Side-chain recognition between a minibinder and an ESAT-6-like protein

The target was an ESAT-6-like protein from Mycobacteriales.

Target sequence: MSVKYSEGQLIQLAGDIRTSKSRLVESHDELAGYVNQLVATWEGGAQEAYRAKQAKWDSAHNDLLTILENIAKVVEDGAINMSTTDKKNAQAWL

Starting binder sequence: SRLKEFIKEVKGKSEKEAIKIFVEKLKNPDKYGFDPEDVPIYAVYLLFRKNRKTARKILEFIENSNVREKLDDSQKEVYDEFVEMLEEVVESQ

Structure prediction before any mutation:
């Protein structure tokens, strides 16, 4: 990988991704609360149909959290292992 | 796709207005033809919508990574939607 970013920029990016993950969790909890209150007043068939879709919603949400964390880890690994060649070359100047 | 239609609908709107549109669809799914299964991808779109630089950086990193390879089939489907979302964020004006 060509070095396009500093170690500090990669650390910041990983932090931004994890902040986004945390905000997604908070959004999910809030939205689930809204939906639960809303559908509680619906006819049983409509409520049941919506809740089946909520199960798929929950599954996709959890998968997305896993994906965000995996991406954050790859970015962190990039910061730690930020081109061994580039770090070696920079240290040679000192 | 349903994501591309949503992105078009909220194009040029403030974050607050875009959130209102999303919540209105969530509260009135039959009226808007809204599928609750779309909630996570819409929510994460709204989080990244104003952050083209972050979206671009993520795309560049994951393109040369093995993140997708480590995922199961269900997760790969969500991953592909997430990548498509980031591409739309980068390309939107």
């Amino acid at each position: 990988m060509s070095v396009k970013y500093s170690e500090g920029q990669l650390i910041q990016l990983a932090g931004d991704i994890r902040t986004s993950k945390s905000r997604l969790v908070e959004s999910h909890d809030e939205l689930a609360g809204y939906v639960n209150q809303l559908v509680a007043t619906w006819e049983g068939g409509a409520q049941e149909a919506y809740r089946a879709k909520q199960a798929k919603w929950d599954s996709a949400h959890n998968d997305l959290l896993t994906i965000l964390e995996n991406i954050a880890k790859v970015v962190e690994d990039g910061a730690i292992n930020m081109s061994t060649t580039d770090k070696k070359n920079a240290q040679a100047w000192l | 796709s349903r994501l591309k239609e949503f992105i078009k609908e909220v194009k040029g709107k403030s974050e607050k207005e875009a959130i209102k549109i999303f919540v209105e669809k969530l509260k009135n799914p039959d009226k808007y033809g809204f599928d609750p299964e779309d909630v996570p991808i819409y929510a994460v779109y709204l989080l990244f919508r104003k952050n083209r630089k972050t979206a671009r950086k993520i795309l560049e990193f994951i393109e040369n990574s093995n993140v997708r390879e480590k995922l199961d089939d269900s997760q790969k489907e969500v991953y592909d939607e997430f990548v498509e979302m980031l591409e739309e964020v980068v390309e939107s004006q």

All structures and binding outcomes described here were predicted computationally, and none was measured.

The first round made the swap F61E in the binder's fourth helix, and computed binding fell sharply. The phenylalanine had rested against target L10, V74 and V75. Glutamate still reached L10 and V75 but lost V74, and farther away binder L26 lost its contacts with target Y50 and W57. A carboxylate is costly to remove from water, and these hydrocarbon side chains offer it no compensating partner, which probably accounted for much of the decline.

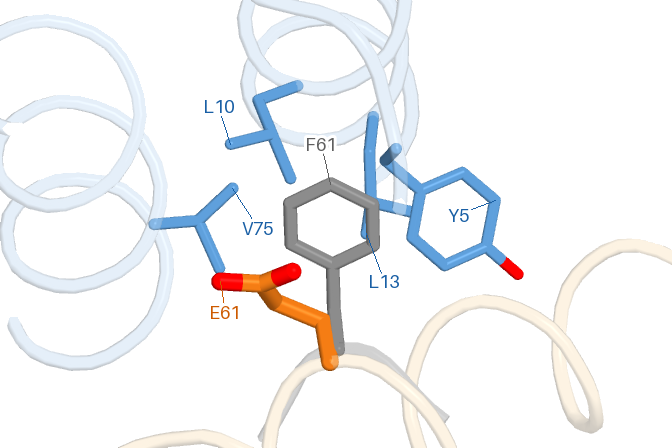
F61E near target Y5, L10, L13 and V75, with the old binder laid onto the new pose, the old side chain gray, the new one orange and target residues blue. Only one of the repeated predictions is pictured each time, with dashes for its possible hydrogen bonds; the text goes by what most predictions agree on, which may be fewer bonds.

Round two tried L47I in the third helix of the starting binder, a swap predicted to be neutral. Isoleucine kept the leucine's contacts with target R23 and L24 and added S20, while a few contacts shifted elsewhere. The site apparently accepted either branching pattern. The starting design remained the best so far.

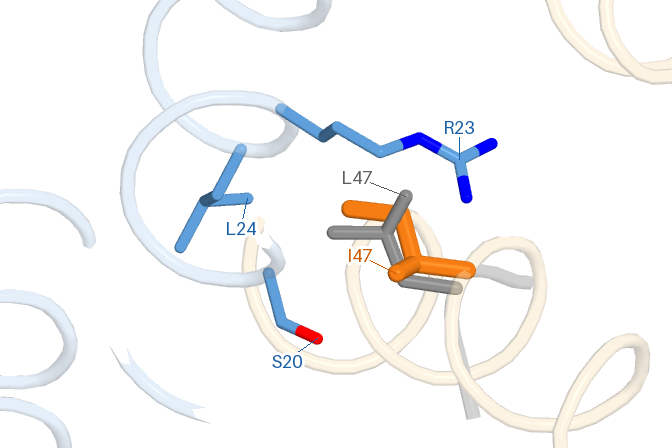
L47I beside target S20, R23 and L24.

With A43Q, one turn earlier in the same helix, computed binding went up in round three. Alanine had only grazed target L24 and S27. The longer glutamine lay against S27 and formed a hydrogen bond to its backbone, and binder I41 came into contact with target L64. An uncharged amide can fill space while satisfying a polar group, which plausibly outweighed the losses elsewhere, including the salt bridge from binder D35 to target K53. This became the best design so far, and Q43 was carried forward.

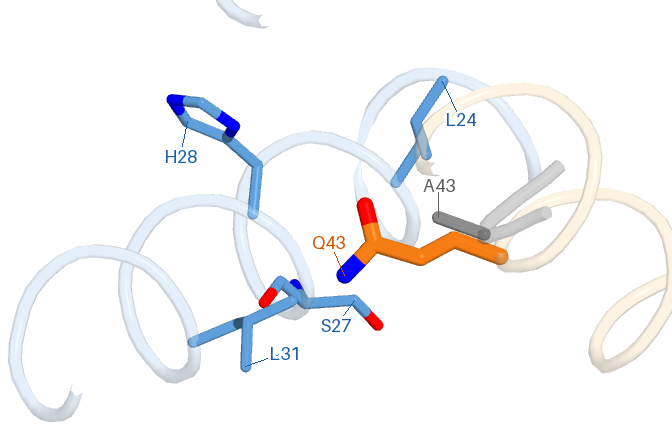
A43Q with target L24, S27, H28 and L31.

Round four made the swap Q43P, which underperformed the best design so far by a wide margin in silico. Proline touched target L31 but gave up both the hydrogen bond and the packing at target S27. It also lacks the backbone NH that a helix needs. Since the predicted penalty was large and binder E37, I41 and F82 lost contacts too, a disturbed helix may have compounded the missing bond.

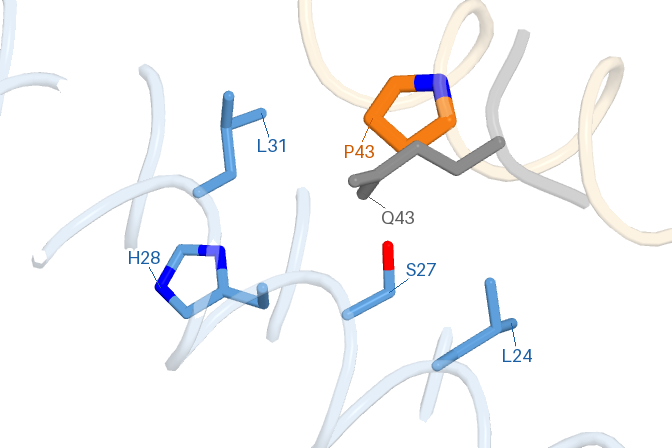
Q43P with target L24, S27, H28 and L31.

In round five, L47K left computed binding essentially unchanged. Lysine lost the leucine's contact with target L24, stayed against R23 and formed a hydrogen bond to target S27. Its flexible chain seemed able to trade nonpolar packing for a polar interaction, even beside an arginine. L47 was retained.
------
Write out every entry above exactly, minus the pictures.

ANSWER:
Side-chain recognition between a minibinder and an ESAT-6-like protein

The target was an ESAT-6-like protein from Mycobacteriales.

Target sequence: MSVKYSEGQLIQLAGDIRTSKSRLVESHDELAGYVNQLVATWEGGAQEAYRAKQAKWDSAHNDLLTILENIAKVVEDGAINMSTTDKKNAQAWL

Starting binder sequence: SRLKEFIKEVKGKSEKEAIKIFVEKLKNPDKYGFDPEDVPIYAVYLLFRKNRKTARKILEFIENSNVREKLDDSQKEVYDEFVEMLEEVVESQ

Structure prediction before any mutation:
């Protein structure tokens, strides 16, 4: 990988991704609360149909959290292992 | 796709207005033809919508990574939607 970013920029990016993950969790909890209150007043068939879709919603949400964390880890690994060649070359100047 | 239609609908709107549109669809799914299964991808779109630089950086990193390879089939489907979302964020004006 060509070095396009500093170690500090990669650390910041990983932090931004994890902040986004945390905000997604908070959004999910809030939205689930809204939906639960809303559908509680619906006819049983409509409520049941919506809740089946909520199960798929929950599954996709959890998968997305896993994906965000995996991406954050790859970015962190990039910061730690930020081109061994580039770090070696920079240290040679000192 | 349903994501591309949503992105078009909220194009040029403030974050607050875009959130209102999303919540209105969530509260009135039959009226808007809204599928609750779309909630996570819409929510994460709204989080990244104003952050083209972050979206671009993520795309560049994951393109040369093995993140997708480590995922199961269900997760790969969500991953592909997430990548498509980031591409739309980068390309939107």
């Amino acid at each position: 990988m060509s070095v396009k970013y500093s170690e500090g920029q990669l650390i910041q990016l990983a932090g931004d991704i994890r902040t986004s993950k945390s905000r997604l969790v908070e959004s999910h909890d809030e939205l689930a609360g809204y939906v639960n209150q809303l559908v509680a007043t619906w006819e049983g068939g409509a409520q049941e149909a919506y809740r089946a879709k909520q199960a798929k919603w929950d599954s996709a949400h959890n998968d997305l959290l896993t994906i965000l964390e995996n991406i954050a880890k790859v970015v962190e690994d990039g910061a730690i292992n930020m081109s061994t060649t580039d770090k070696k070359n920079a240290q040679a100047w000192l | 796709s349903r994501l591309k239609e949503f992105i078009k609908e909220v194009k040029g709107k403030s974050e607050k207005e875009a959130i209102k549109i999303f919540v209105e669809k969530l509260k009135n799914p039959d009226k808007y033809g809204f599928d609750p299964e779309d909630v996570p991808i819409y929510a994460v779109y709204l989080l990244f919508r104003k952050n083209r630089k972050t979206a671009r950086k993520i795309l560049e990193f994951i393109e040369n990574s093995n993140v997708r390879e480590k995922l199961d089939d269900s997760q790969k489907e969500v991953y592909d939607e997430f990548v498509e979302m980031l591409e739309e964020v980068v390309e939107s004006q």

All structures and binding outcomes described here were predicted computationally, and none was measured.

The first round made the swap F61E in the binder's fourth helix, and computed binding fell sharply. The phenylalanine had rested against target L10, V74 and V75. Glutamate still reached L10 and V75 but lost V74, and farther away binder L26 lost its contacts with target Y50 and W57. A carboxylate is costly to remove from water, and these hydrocarbon side chains offer it no compensating partner, which probably accounted for much of the decline.

F61E near target Y5, L10, L13 and V75, with the old binder laid onto the new pose, the old side chain gray, the new one orange and target residues blue. Only one of the repeated predictions is pictured each time, with dashes for its possible hydrogen bonds; the text goes by what most predictions agree on, which may be fewer bonds.

Round two tried L47I in the third helix of the starting binder, a swap predicted to be neutral. Isoleucine kept the leucine's contacts with target R23 and L24 and added S20, while a few contacts shifted elsewhere. The site apparently accepted either branching pattern. The starting design remained the best so far.

L47I beside target S20, R23 and L24.

With A43Q, one turn earlier in the same helix, computed binding went up in round three. Alanine had only grazed target L24 and S27. The longer glutamine lay against S27 and formed a hydrogen bond to its backbone, and binder I41 came into contact with target L64. An uncharged amide can fill space while satisfying a polar group, which plausibly outweighed the losses elsewhere, including the salt bridge from binder D35 to target K53. This became the best design so far, and Q43 was carried forward.

A43Q with target L24, S27, H28 and L31.

Round four made the swap Q43P, which underperformed the best design so far by a wide margin in silico. Proline touched target L31 but gave up both the hydrogen bond and the packing at target S27. It also lacks the backbone NH that a helix needs. Since the predicted penalty was large and binder E37, I41 and F82 lost contacts too, a disturbed helix may have compounded the missing bond.

Q43P with target L24, S27, H28 and L31.

In round five, L47K left computed binding essentially unchanged. Lysine lost the leucine's contact with target L24, stayed against R23 and formed a hydrogen bond to target S27. Its flexible chain seemed able to trade nonpolar packing for a polar interaction, even beside an arginine. L47 was retained.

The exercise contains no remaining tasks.